Exercise objective
Below are the entries; tally the lines holding the string "MTTase" and give only that figure.

Material supplied
------------------------
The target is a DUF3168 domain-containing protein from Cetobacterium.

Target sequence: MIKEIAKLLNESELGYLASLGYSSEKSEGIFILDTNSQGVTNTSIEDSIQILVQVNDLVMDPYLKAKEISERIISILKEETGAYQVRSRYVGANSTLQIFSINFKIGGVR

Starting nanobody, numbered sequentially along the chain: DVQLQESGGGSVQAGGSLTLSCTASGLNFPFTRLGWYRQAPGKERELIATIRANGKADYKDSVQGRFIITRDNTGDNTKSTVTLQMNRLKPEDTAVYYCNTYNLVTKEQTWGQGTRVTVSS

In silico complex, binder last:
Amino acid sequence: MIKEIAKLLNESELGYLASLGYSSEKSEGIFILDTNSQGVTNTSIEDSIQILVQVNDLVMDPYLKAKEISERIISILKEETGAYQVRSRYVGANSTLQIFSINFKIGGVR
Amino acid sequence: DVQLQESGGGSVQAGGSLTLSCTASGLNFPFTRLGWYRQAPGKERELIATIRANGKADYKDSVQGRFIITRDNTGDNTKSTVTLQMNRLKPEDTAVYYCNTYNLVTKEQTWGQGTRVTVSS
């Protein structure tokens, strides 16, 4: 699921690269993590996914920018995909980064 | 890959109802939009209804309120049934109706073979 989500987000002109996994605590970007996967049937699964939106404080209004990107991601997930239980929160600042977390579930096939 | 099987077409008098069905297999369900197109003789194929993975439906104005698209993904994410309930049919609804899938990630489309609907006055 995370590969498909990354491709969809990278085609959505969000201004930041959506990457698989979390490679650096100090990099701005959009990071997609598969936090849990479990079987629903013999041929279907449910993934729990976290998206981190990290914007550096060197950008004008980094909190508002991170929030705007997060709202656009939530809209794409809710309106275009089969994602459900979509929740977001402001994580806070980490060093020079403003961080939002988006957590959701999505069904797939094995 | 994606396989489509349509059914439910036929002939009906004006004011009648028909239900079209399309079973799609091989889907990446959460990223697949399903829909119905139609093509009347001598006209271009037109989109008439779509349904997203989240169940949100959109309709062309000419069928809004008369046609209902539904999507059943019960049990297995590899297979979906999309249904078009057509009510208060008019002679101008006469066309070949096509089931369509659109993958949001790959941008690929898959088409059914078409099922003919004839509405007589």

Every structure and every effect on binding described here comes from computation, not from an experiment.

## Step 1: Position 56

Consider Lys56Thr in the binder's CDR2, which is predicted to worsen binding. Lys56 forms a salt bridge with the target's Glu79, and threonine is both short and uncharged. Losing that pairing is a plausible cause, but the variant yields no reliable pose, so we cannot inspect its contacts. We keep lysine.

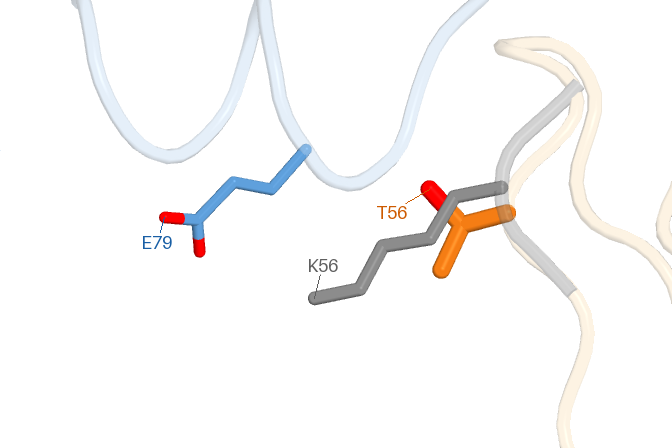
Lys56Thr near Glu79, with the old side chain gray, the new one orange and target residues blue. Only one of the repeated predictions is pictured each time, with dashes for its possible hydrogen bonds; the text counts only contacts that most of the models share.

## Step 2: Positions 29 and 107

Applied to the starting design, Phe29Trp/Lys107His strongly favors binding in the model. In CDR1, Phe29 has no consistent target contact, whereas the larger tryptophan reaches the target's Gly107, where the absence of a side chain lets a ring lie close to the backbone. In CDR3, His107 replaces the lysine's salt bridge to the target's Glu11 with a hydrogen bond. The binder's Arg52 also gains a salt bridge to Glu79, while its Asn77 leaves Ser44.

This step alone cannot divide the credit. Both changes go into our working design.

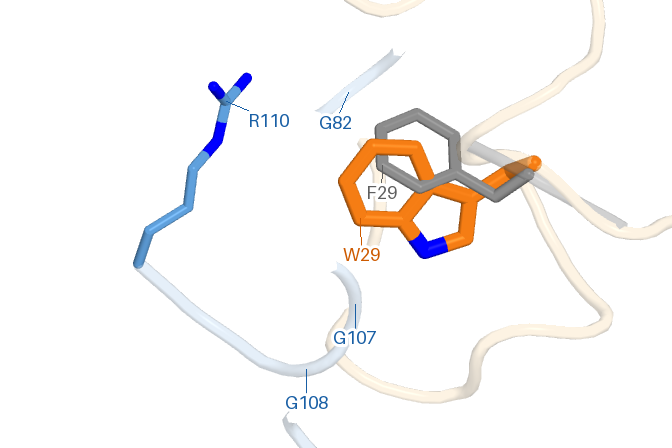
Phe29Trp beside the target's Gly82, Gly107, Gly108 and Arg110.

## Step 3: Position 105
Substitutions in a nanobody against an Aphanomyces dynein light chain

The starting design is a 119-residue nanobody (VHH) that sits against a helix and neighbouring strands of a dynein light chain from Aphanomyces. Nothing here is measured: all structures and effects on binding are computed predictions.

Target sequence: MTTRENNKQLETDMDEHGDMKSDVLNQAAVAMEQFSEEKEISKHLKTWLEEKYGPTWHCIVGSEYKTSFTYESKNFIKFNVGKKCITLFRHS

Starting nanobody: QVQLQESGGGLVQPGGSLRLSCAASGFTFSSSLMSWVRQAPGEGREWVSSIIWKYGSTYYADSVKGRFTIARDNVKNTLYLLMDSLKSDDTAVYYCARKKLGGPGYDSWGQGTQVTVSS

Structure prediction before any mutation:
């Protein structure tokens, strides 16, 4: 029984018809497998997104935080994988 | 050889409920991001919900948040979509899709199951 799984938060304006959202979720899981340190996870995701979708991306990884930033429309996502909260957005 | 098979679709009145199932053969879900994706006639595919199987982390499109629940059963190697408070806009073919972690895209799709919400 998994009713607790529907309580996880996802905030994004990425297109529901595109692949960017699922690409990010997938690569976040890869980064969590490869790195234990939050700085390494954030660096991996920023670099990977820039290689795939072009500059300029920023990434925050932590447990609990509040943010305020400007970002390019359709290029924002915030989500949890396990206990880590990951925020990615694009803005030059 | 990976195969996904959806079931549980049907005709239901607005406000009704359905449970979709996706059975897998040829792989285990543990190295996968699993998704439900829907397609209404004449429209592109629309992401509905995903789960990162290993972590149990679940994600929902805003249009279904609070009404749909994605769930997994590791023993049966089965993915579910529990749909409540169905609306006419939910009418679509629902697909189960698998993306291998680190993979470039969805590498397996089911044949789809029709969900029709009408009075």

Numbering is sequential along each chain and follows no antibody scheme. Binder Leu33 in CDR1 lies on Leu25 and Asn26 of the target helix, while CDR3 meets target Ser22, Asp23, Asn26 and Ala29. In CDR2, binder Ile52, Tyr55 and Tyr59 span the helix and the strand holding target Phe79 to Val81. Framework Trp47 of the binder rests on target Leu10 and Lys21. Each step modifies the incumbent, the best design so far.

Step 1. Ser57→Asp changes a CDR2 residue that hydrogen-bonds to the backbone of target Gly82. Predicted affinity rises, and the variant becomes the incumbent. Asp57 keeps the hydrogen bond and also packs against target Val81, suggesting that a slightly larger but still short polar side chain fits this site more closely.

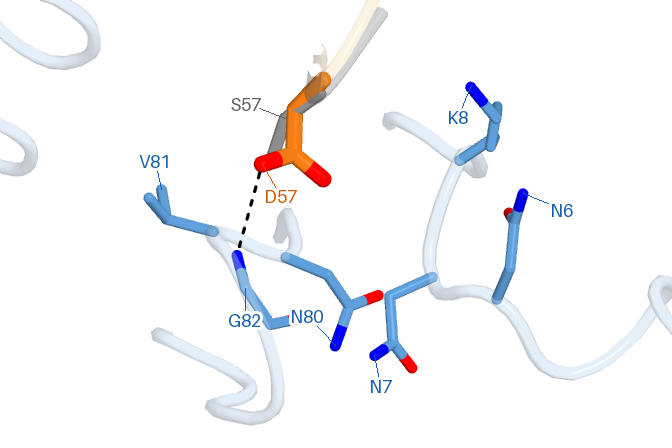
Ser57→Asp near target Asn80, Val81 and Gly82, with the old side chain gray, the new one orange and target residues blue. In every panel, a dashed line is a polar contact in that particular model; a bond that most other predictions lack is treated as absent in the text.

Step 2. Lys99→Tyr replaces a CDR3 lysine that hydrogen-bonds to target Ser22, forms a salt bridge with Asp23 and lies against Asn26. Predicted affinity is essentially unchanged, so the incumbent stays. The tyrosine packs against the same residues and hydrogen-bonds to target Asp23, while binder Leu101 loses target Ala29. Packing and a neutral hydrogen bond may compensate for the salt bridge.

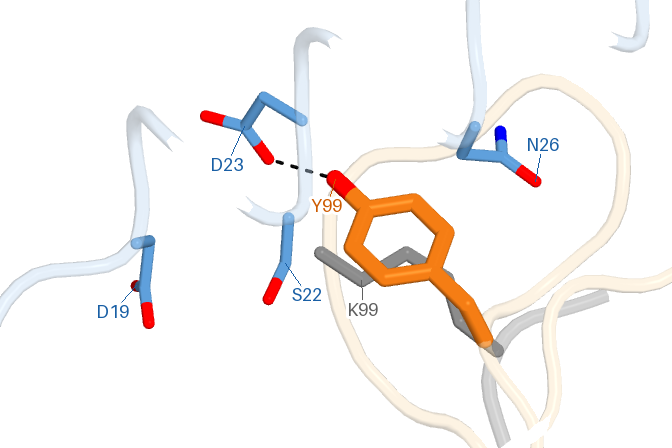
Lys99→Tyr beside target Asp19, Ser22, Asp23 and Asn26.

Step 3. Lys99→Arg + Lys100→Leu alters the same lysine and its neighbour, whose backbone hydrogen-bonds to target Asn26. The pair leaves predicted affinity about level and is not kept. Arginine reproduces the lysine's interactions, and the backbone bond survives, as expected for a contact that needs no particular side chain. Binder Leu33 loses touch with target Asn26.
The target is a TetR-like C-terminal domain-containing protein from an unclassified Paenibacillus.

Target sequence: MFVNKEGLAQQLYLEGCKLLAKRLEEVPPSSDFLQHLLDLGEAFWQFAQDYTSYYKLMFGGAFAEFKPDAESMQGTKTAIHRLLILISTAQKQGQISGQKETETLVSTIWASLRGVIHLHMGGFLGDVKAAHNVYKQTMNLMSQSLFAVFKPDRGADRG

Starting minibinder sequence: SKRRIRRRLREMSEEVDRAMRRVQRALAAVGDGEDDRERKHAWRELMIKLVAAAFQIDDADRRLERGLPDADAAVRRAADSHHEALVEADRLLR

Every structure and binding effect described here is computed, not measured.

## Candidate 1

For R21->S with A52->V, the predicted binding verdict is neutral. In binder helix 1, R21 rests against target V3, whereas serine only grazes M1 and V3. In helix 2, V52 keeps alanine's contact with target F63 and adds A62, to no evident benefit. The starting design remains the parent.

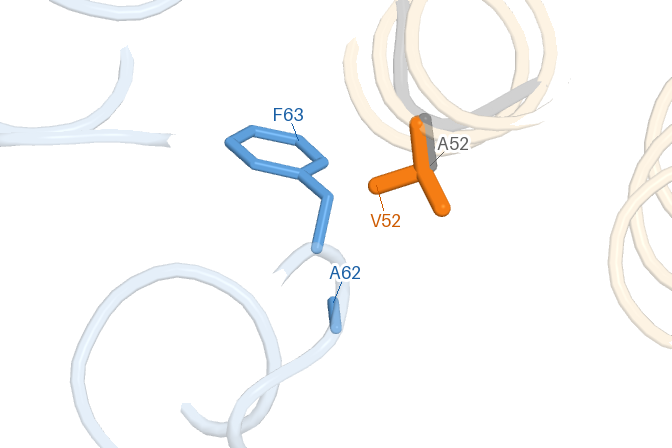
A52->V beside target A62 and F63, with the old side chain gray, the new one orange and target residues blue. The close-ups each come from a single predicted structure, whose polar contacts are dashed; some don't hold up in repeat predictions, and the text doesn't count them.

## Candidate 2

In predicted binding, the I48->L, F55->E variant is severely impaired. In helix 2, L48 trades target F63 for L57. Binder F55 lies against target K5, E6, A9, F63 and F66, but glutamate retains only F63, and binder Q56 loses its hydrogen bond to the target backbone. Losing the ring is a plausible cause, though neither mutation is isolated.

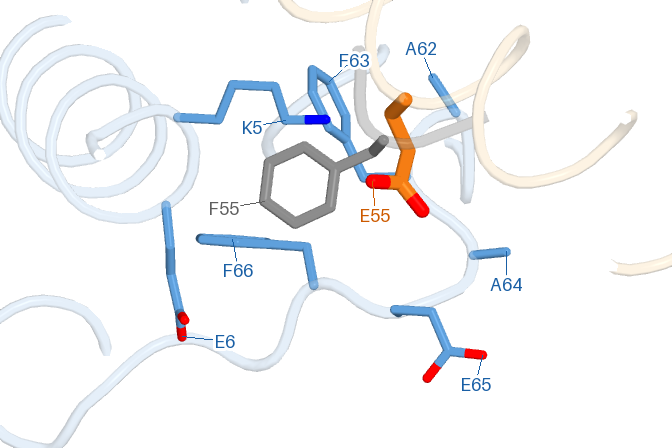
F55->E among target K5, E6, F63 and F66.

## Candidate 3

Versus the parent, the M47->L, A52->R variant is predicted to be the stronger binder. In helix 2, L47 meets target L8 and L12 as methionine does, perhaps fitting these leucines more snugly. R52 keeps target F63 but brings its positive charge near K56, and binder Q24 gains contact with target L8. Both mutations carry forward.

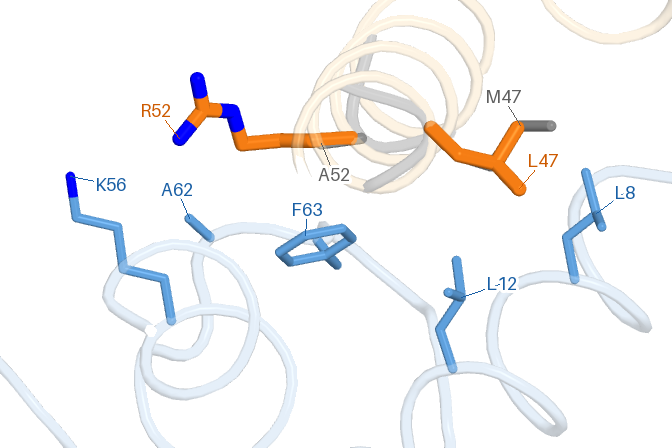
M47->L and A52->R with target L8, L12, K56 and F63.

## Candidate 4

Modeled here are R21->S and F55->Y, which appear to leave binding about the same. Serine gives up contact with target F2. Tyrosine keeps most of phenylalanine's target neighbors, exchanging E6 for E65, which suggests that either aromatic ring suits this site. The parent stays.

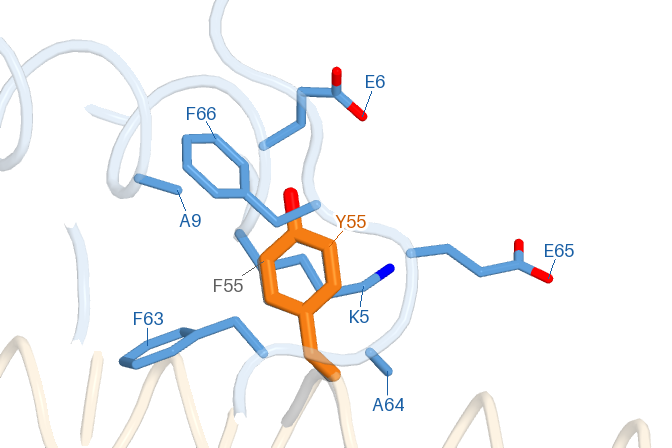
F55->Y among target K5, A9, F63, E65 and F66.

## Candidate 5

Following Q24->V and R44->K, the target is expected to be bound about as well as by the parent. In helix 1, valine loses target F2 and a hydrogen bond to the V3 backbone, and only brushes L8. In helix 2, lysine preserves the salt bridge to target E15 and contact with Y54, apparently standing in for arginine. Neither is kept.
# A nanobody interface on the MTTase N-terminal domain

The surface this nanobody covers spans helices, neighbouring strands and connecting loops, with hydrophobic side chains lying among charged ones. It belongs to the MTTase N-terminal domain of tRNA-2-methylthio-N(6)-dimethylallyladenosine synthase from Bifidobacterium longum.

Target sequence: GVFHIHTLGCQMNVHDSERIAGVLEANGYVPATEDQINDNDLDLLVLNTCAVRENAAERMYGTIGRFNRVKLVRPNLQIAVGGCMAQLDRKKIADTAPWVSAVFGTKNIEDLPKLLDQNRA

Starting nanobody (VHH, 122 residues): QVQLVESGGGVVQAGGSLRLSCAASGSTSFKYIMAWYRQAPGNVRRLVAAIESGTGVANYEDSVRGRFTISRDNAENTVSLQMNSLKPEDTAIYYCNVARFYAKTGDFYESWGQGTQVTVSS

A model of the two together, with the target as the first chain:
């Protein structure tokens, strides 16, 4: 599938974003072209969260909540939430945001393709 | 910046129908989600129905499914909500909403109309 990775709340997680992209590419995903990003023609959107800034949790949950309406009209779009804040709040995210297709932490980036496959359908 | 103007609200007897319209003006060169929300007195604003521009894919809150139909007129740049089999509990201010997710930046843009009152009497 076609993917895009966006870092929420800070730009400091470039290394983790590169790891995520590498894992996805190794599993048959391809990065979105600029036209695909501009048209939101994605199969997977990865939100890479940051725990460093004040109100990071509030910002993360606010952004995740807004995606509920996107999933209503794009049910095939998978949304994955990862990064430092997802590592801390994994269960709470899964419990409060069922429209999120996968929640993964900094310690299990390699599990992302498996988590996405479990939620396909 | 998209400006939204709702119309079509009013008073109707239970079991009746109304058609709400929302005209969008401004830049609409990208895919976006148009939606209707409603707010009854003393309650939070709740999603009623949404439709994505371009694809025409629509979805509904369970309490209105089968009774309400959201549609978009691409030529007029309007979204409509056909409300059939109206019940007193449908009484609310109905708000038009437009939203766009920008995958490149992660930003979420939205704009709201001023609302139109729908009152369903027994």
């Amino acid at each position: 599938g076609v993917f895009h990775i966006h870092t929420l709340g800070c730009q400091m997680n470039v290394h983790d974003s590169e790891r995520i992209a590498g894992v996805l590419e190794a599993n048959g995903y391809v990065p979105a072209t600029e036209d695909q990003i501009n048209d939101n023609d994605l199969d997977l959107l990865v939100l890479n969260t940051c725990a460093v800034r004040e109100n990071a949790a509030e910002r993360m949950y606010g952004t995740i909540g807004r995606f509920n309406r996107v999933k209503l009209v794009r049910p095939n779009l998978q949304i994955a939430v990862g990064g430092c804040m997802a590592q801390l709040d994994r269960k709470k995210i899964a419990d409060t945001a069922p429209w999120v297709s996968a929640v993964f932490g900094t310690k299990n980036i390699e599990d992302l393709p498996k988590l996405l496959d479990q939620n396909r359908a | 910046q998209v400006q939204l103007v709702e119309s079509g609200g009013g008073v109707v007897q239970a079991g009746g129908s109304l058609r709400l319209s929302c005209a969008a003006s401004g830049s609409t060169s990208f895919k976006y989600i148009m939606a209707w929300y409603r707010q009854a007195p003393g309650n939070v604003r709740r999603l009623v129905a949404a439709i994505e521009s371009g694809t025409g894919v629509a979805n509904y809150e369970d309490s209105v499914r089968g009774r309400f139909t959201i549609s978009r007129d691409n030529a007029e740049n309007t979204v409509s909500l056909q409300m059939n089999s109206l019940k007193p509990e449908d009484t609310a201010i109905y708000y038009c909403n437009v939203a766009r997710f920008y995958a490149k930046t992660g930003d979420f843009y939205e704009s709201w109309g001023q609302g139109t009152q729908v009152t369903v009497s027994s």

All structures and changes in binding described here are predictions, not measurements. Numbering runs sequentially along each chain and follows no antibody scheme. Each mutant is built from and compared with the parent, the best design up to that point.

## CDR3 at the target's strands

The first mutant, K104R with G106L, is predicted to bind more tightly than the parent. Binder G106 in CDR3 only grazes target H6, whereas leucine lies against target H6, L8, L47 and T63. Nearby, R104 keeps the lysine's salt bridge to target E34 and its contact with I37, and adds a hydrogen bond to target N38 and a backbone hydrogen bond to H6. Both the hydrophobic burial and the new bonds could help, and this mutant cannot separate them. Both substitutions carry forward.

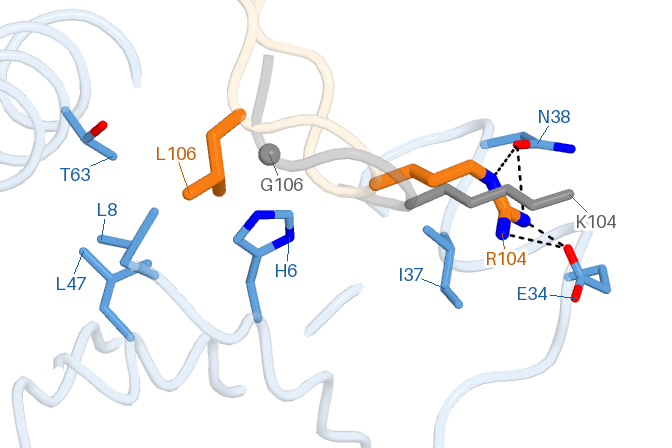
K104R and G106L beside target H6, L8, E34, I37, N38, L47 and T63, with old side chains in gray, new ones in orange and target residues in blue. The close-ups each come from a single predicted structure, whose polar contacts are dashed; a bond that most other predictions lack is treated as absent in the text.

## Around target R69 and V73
------------------------
Written response
2